> [WORK TO BE COMPLETED] Go through the data below. List every line that holds the word "along".

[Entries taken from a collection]
- Opening Delimiter -
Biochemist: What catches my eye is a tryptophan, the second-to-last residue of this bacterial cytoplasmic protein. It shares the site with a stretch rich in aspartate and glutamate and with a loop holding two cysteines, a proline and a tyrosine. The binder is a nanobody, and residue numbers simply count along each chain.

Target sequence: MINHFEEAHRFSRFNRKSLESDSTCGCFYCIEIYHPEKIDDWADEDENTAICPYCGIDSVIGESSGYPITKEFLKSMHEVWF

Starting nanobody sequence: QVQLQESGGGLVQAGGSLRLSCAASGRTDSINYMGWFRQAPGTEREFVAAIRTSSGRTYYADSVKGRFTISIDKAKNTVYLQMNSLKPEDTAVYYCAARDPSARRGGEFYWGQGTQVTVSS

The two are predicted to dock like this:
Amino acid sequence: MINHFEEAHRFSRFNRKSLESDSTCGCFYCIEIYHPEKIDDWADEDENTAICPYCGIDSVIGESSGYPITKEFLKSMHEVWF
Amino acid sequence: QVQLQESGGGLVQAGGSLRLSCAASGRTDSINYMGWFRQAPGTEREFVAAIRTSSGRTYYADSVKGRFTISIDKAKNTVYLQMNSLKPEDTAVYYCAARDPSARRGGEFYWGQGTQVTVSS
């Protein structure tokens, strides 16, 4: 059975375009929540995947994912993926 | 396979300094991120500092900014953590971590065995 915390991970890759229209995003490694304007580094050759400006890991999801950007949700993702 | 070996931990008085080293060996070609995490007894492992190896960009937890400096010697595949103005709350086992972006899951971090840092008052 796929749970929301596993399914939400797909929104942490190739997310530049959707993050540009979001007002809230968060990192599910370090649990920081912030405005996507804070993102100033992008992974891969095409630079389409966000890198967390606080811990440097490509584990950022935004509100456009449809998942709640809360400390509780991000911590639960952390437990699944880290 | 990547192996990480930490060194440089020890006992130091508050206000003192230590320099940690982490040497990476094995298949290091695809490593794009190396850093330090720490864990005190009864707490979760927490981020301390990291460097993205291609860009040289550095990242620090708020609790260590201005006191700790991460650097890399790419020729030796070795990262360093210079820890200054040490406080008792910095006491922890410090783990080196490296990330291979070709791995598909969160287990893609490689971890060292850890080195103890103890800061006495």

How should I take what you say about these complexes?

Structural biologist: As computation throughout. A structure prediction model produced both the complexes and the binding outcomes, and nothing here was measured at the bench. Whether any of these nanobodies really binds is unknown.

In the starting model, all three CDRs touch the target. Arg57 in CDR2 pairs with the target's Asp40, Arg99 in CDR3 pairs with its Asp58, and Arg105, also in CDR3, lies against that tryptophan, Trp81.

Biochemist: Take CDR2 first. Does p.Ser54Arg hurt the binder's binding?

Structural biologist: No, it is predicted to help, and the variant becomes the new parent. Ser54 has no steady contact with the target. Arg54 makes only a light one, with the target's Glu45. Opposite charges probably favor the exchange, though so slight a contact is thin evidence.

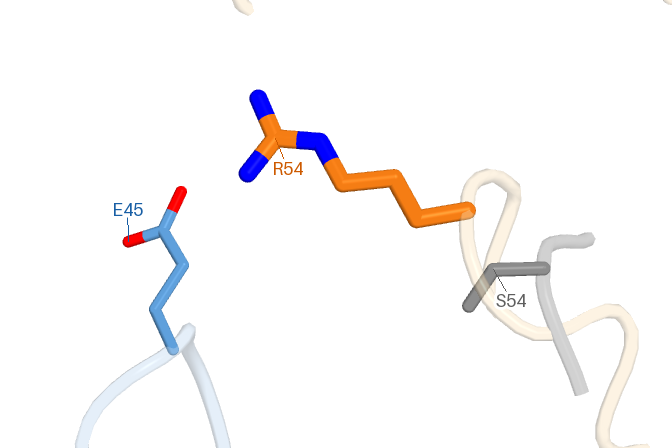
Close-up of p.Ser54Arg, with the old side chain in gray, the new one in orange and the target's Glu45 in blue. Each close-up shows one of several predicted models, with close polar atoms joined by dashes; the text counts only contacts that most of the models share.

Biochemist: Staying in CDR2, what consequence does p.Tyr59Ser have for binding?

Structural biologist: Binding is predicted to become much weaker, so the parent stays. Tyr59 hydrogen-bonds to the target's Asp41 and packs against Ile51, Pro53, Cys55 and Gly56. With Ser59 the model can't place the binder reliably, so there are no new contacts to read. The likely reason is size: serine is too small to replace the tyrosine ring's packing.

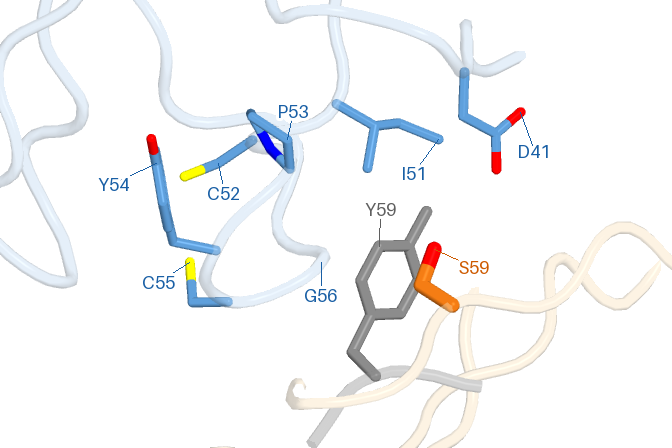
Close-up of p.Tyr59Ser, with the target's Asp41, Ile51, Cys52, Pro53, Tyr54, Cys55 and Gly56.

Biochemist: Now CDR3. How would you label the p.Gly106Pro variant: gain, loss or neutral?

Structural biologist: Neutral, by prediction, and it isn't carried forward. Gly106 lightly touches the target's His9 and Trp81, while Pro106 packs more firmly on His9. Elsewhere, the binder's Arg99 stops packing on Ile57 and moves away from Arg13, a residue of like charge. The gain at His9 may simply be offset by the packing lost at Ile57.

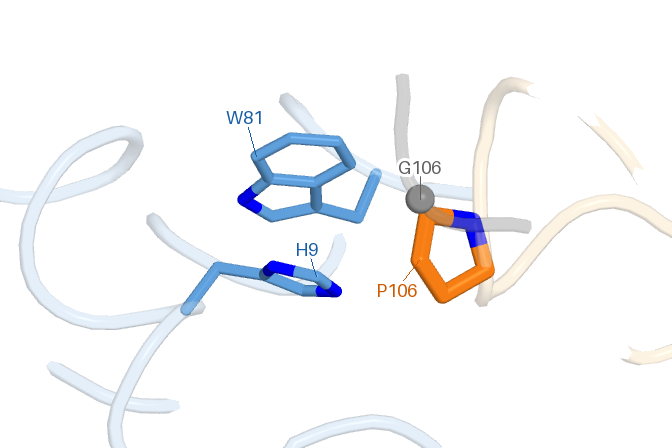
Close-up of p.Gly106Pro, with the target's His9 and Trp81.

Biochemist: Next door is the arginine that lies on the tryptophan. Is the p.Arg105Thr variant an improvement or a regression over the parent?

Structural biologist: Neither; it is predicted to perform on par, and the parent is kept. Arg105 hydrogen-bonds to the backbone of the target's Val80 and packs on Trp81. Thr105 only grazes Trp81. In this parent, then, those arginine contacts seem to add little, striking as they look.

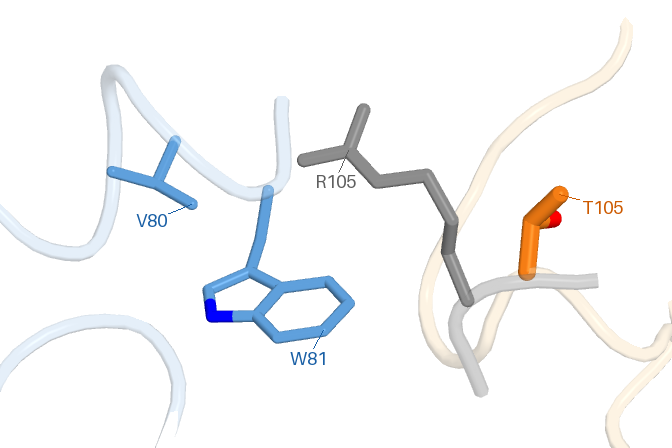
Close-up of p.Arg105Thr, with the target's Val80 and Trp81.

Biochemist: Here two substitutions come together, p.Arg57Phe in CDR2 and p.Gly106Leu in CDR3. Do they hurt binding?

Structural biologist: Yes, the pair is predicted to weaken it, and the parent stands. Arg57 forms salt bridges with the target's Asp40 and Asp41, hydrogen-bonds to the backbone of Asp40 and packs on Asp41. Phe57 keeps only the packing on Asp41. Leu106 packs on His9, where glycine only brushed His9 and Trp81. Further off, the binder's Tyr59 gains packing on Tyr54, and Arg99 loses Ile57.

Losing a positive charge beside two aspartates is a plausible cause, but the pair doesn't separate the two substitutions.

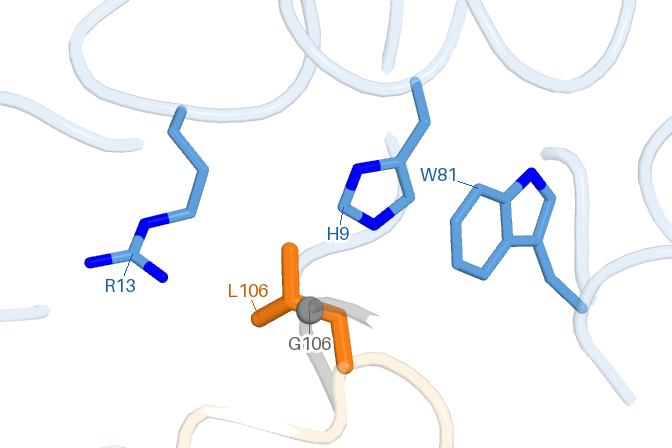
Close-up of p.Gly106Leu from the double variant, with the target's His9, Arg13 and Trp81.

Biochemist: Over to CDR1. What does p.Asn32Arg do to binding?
- Closing Delimiter -
- Opening Delimiter -
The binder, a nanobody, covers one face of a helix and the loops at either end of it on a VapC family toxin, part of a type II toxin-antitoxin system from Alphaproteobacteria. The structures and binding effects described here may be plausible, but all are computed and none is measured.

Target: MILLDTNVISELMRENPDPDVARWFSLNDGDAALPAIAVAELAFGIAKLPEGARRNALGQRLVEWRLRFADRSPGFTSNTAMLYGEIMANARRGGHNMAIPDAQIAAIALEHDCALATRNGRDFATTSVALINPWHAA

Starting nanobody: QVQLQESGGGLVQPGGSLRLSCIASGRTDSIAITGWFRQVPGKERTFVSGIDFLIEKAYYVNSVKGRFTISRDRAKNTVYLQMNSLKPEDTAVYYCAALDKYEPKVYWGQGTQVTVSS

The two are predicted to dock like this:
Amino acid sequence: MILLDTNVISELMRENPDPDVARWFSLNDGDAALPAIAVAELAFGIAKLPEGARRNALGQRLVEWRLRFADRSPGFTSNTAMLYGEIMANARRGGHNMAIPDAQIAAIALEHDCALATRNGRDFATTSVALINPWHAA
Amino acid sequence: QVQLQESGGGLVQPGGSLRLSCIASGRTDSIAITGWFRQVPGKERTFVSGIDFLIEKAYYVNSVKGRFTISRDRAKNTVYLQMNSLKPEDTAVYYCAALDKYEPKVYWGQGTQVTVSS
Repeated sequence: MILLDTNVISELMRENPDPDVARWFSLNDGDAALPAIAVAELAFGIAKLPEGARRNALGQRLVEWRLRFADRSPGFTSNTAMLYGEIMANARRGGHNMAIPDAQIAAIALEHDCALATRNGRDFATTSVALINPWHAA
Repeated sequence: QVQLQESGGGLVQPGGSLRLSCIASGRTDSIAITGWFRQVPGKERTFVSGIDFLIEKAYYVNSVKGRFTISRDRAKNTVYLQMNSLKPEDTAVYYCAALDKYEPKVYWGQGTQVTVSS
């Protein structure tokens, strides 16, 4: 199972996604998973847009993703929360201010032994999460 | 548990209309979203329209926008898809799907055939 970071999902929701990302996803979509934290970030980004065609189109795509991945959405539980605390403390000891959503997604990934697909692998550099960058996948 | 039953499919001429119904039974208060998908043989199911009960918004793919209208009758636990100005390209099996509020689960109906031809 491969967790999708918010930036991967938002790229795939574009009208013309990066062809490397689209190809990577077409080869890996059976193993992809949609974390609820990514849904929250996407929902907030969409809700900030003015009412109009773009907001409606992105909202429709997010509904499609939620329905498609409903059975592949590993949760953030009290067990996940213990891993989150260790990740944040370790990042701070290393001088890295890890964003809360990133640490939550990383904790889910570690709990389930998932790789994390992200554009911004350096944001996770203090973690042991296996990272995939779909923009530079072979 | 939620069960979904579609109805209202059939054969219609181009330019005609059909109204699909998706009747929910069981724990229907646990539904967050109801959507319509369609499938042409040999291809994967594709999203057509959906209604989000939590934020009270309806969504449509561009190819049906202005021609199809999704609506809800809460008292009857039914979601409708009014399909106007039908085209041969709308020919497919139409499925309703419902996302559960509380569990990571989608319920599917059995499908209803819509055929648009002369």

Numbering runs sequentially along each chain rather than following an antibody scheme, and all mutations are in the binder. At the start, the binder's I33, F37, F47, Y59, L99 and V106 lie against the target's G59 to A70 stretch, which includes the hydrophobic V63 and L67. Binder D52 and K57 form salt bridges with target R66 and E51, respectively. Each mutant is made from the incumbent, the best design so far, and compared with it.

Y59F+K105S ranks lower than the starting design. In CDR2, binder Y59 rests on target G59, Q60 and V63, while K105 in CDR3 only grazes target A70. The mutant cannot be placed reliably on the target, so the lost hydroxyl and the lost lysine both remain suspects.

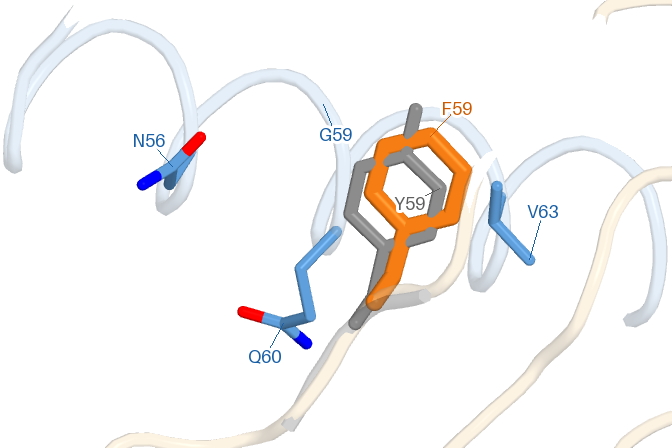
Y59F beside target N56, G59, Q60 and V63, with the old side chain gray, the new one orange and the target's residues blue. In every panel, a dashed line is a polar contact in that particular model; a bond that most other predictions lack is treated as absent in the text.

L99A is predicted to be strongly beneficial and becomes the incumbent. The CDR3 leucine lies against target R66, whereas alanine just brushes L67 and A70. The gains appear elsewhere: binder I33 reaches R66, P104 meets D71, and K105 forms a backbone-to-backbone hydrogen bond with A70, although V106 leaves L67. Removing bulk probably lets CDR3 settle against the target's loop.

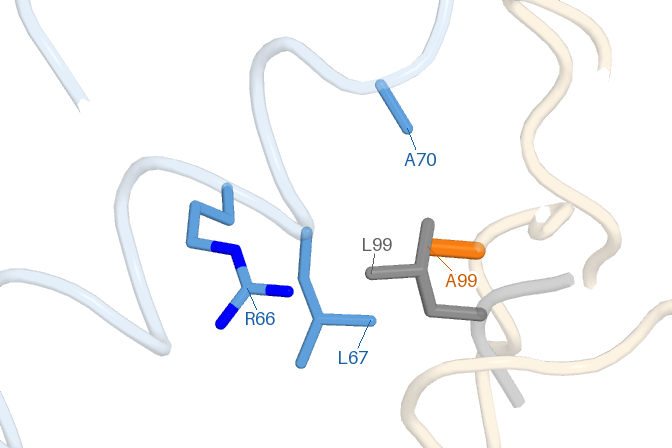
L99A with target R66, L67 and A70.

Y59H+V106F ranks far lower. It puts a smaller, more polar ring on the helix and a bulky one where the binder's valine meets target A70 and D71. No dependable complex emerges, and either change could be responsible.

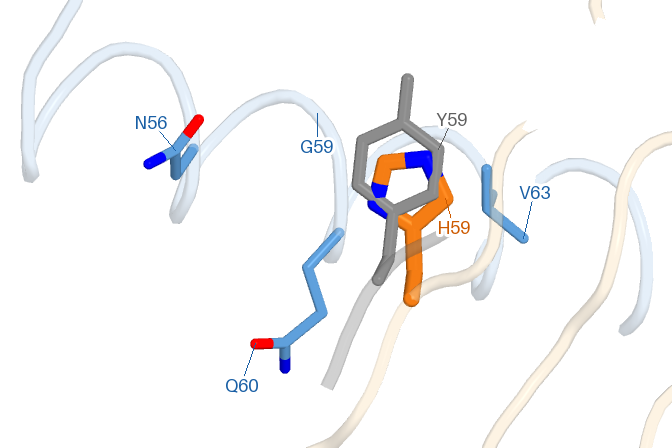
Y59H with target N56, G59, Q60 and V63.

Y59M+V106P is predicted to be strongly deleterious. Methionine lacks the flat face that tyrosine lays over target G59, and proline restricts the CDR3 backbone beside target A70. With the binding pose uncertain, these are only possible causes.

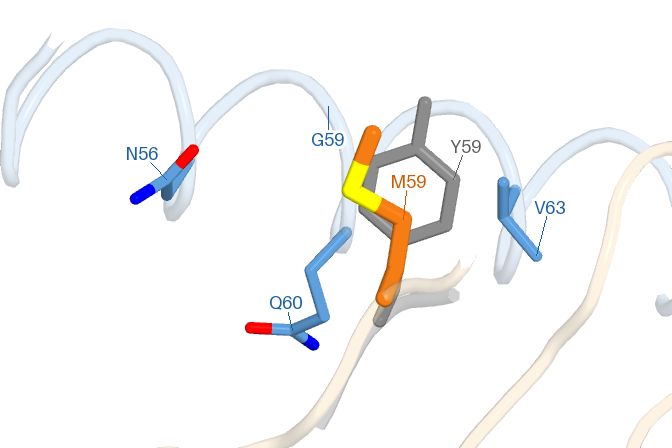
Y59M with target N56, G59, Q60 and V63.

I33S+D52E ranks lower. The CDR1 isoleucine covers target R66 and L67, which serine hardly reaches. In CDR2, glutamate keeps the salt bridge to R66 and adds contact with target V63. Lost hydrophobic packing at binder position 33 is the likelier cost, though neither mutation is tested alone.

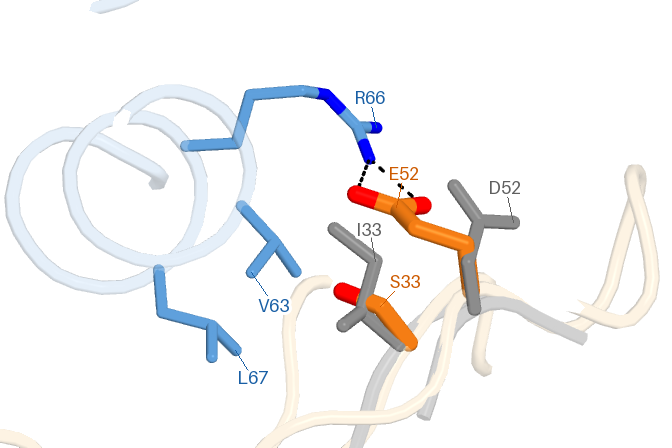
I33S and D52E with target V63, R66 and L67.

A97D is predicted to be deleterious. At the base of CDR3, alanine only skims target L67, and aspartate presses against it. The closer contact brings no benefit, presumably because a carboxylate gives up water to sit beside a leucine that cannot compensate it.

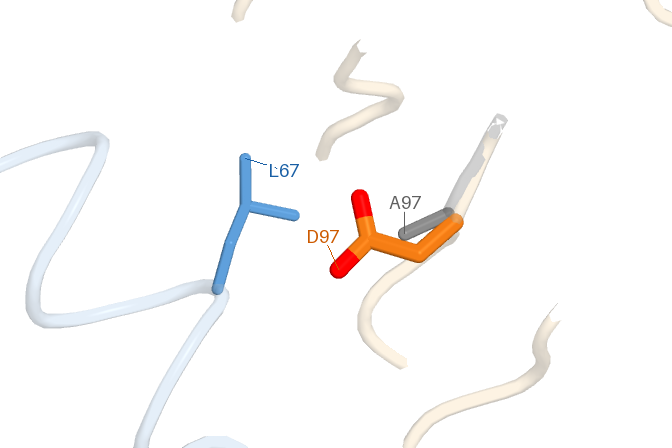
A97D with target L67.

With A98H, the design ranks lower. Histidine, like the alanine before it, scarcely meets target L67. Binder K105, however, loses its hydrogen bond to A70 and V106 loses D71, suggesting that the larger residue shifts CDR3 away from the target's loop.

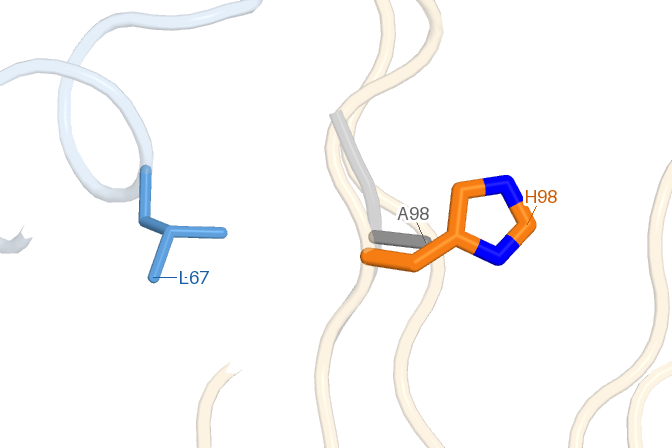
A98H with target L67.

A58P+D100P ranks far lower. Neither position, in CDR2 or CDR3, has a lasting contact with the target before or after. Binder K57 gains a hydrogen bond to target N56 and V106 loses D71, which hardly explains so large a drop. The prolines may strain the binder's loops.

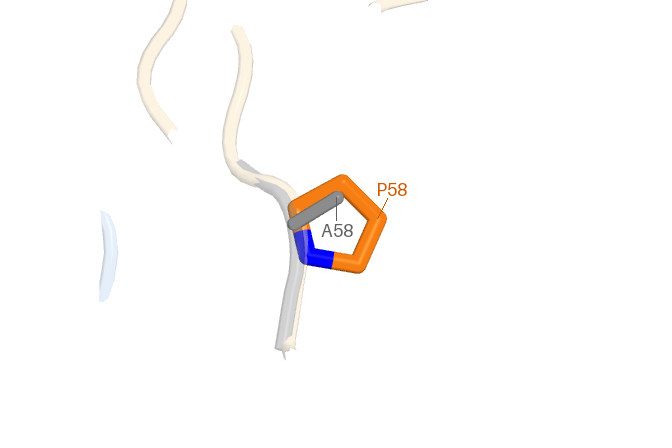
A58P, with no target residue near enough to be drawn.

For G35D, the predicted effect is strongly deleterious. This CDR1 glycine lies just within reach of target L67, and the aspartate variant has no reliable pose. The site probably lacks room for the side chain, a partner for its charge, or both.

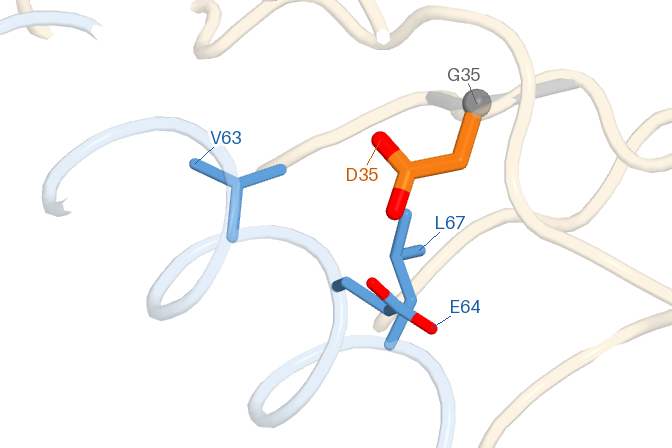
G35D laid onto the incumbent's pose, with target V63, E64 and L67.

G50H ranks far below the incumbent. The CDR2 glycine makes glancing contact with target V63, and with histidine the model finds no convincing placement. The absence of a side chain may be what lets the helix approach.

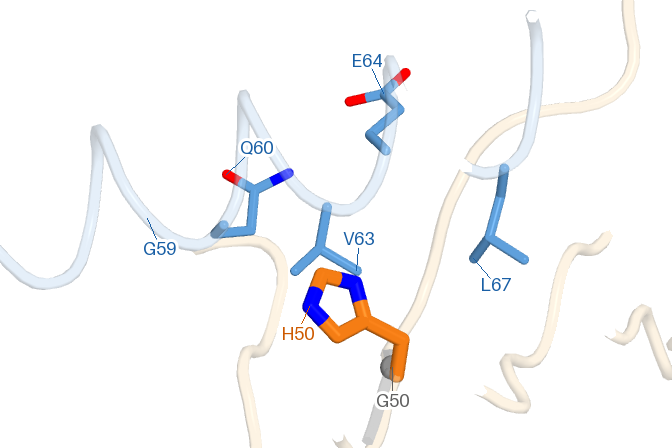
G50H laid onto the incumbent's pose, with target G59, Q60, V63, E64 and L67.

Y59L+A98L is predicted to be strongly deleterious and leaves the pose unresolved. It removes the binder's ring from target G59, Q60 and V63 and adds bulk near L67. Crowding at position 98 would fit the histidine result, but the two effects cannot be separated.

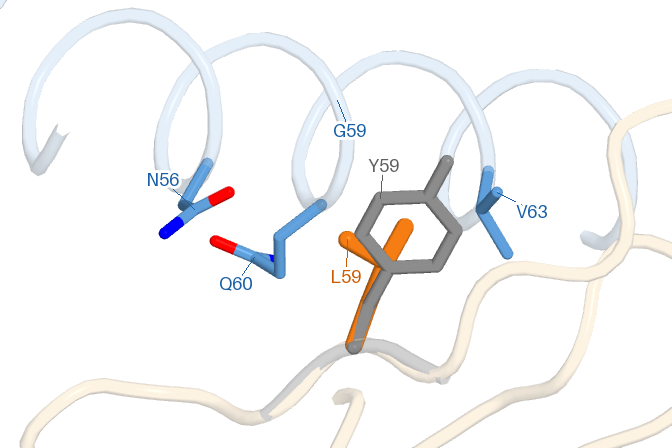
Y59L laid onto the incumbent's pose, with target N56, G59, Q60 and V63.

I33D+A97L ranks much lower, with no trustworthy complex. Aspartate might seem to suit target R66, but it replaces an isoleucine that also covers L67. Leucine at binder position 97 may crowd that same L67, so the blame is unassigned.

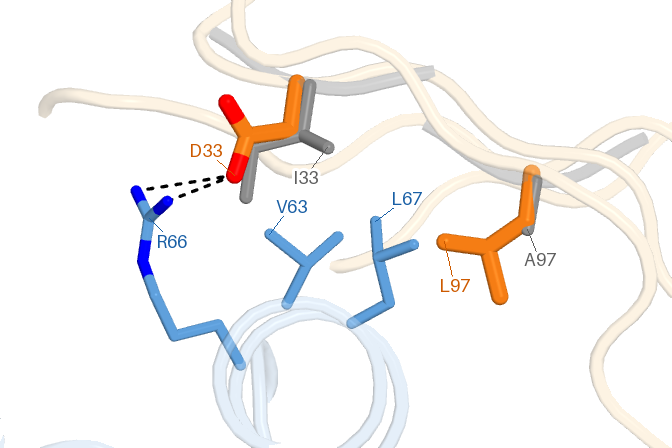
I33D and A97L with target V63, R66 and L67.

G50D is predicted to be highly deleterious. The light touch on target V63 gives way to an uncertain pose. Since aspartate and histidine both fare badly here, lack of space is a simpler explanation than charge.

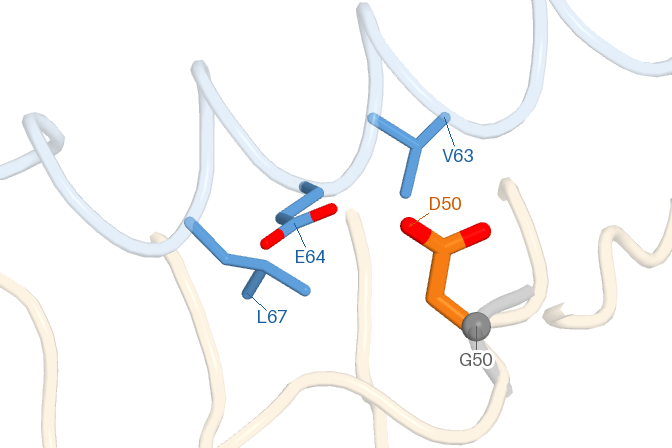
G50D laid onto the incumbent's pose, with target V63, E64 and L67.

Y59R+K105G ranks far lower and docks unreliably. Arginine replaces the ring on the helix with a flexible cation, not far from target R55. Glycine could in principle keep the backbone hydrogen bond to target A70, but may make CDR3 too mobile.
- Closing Delimiter -
> [YOUR RESPONSE]
Biochemist: What catches my eye is a tryptophan, the second-to-last residue of this bacterial cytoplasmic protein. It shares the site with a stretch rich in aspartate and glutamate and with a loop holding two cysteines, a proline and a tyrosine. The binder is a nanobody, and residue numbers simply count along each chain.
Numbering runs sequentially along each chain rather than following an antibody scheme, and all mutations are in the binder. At the start, the binder's I33, F37, F47, Y59, L99 and V106 lie against the target's G59 to A70 stretch, which includes the hydrophobic V63 and L67. Binder D52 and K57 form salt bridges with target R66 and E51, respectively. Each mutant is made from the incumbent, the best design so far, and compared with it.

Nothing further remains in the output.